**Extracted records**
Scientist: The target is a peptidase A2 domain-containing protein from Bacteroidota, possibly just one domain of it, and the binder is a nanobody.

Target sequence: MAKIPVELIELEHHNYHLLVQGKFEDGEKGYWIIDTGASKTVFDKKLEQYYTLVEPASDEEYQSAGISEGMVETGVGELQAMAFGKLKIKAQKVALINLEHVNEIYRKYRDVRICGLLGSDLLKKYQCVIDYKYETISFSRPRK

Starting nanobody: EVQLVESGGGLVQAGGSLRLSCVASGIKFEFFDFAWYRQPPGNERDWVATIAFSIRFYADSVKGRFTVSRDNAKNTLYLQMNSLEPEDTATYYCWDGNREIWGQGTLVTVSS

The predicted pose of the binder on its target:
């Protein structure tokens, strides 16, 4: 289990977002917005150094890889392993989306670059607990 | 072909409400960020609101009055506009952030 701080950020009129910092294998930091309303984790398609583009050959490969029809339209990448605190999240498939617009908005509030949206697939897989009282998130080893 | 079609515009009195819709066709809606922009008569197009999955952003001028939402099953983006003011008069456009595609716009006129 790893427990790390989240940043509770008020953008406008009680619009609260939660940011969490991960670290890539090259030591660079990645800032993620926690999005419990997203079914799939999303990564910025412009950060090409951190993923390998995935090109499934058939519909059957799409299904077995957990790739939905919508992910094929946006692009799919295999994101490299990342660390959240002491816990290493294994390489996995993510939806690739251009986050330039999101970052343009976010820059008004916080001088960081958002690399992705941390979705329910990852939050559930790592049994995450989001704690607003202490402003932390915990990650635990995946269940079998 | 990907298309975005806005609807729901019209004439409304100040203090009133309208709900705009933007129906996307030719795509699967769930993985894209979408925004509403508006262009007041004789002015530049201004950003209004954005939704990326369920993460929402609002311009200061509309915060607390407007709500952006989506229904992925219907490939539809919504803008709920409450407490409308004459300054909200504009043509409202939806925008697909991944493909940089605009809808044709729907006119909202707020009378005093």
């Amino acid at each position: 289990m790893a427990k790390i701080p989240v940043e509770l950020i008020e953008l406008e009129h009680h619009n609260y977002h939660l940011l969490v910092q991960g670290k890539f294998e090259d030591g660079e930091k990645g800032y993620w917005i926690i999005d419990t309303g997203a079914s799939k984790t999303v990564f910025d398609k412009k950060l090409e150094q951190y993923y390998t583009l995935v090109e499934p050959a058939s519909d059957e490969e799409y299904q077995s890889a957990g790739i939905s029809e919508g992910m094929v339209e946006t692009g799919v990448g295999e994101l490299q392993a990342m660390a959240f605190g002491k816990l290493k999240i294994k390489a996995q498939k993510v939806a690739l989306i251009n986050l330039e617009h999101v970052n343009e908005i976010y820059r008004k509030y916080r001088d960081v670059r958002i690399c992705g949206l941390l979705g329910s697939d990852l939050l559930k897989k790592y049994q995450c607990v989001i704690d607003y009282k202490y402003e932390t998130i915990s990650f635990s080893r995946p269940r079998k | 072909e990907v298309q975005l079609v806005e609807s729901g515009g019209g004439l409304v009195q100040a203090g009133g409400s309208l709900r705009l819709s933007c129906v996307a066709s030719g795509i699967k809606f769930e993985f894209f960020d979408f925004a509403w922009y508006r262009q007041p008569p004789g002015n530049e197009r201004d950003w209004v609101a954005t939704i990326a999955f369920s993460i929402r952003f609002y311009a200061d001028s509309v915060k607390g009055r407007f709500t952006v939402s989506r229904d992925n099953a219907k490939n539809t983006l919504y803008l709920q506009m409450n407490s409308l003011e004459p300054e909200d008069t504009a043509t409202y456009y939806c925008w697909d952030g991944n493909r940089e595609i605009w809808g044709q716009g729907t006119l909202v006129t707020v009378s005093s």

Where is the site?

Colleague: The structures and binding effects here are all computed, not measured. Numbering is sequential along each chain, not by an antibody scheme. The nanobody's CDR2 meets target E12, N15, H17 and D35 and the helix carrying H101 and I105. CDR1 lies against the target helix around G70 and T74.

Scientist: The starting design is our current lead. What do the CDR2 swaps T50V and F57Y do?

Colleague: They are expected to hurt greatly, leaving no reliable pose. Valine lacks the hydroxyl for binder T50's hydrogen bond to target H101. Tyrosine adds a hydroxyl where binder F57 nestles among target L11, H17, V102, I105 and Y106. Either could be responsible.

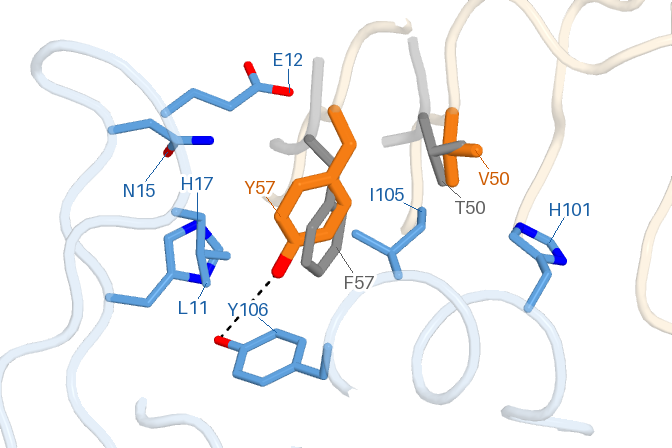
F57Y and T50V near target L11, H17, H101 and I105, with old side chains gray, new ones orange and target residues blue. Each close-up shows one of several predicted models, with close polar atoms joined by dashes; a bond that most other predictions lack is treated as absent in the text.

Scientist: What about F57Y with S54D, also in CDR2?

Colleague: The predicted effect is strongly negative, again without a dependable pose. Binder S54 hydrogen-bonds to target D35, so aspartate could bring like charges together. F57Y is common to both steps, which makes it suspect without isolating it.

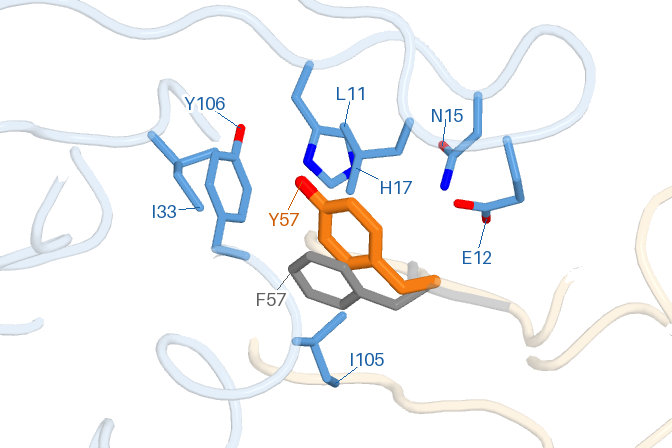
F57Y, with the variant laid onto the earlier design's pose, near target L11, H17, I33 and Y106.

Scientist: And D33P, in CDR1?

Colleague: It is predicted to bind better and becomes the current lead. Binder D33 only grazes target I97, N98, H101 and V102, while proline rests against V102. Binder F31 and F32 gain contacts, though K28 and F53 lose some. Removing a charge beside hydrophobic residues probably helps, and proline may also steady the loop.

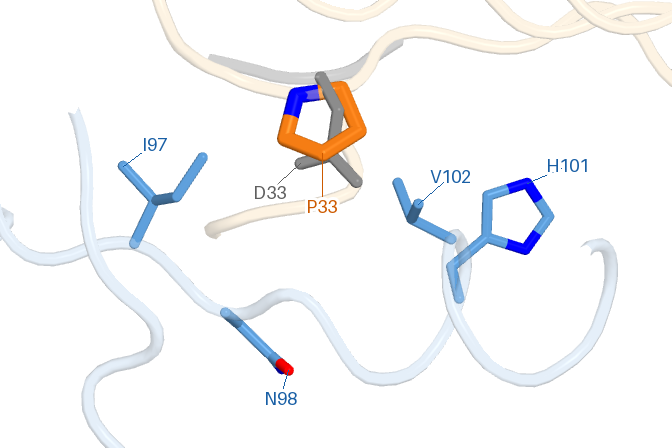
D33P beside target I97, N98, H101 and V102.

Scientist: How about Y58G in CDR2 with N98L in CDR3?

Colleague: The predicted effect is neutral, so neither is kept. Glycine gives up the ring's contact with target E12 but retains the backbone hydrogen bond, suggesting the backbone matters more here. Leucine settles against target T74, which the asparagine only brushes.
...
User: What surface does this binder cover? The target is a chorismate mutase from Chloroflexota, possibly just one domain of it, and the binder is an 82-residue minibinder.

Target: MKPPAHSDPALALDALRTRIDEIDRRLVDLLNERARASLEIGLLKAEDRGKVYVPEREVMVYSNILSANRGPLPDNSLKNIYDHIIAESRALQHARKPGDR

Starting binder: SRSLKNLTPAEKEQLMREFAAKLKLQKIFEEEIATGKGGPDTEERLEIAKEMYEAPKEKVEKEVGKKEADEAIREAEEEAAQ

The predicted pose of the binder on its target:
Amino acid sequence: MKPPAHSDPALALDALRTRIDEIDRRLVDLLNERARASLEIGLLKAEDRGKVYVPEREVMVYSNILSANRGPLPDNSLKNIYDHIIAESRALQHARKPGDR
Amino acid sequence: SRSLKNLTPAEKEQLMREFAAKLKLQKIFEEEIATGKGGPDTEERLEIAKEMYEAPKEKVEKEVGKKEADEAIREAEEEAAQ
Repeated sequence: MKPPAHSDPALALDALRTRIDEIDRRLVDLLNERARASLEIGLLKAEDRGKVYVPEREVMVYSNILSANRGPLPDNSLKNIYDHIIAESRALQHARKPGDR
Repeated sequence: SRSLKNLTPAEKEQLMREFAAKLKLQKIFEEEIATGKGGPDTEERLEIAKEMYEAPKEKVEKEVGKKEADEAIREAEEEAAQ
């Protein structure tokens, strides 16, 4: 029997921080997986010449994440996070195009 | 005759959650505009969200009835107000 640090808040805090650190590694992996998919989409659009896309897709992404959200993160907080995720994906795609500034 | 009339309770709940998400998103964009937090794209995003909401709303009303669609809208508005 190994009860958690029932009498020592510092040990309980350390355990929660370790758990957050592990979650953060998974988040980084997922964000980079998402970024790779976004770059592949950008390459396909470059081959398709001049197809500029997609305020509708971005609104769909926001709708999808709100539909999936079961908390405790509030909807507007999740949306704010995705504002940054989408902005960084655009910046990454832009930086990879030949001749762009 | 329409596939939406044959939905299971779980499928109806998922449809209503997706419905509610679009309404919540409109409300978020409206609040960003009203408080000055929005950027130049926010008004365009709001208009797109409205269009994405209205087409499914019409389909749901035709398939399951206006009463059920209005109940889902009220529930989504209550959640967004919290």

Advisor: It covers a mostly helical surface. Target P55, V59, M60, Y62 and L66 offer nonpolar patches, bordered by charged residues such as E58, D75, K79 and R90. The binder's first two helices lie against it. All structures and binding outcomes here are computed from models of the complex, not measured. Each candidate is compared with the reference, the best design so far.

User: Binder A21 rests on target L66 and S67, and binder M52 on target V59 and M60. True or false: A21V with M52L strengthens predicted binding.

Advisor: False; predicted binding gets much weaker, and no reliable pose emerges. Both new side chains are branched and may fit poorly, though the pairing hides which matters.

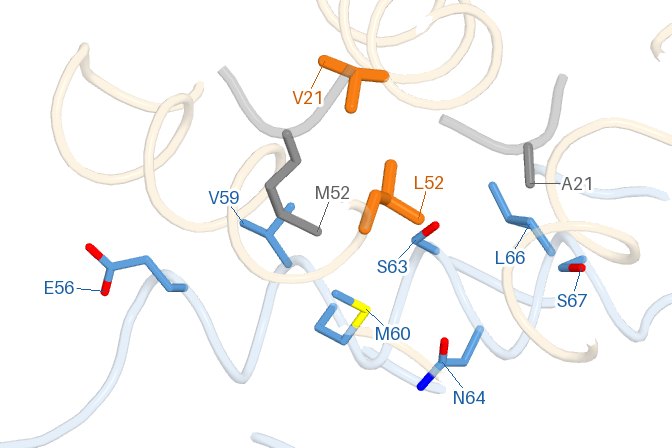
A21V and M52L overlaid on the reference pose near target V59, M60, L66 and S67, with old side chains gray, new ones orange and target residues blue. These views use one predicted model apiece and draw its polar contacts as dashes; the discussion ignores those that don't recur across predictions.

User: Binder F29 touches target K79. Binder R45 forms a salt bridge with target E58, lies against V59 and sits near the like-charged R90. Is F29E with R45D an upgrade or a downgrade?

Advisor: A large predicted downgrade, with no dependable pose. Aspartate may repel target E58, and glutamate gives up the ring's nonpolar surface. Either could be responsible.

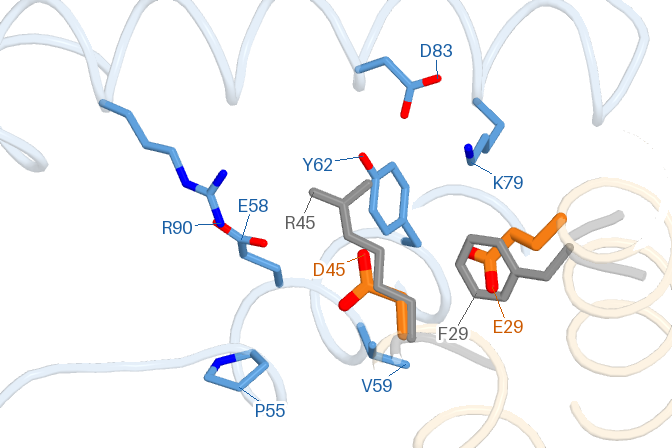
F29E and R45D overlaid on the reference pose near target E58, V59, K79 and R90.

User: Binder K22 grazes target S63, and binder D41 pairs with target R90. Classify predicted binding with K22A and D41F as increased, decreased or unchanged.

**Instructions for the task**
Return every line in the listing that contains the word "Repeated".

**Answer to this task**
Repeated sequence: MKPPAHSDPALALDALRTRIDEIDRRLVDLLNERARASLEIGLLKAEDRGKVYVPEREVMVYSNILSANRGPLPDNSLKNIYDHIIAESRALQHARKPGDR
Repeated sequence: SRSLKNLTPAEKEQLMREFAAKLKLQKIFEEEIATGKGGPDTEERLEIAKEMYEAPKEKVEKEVGKKEADEAIREAEEEAAQ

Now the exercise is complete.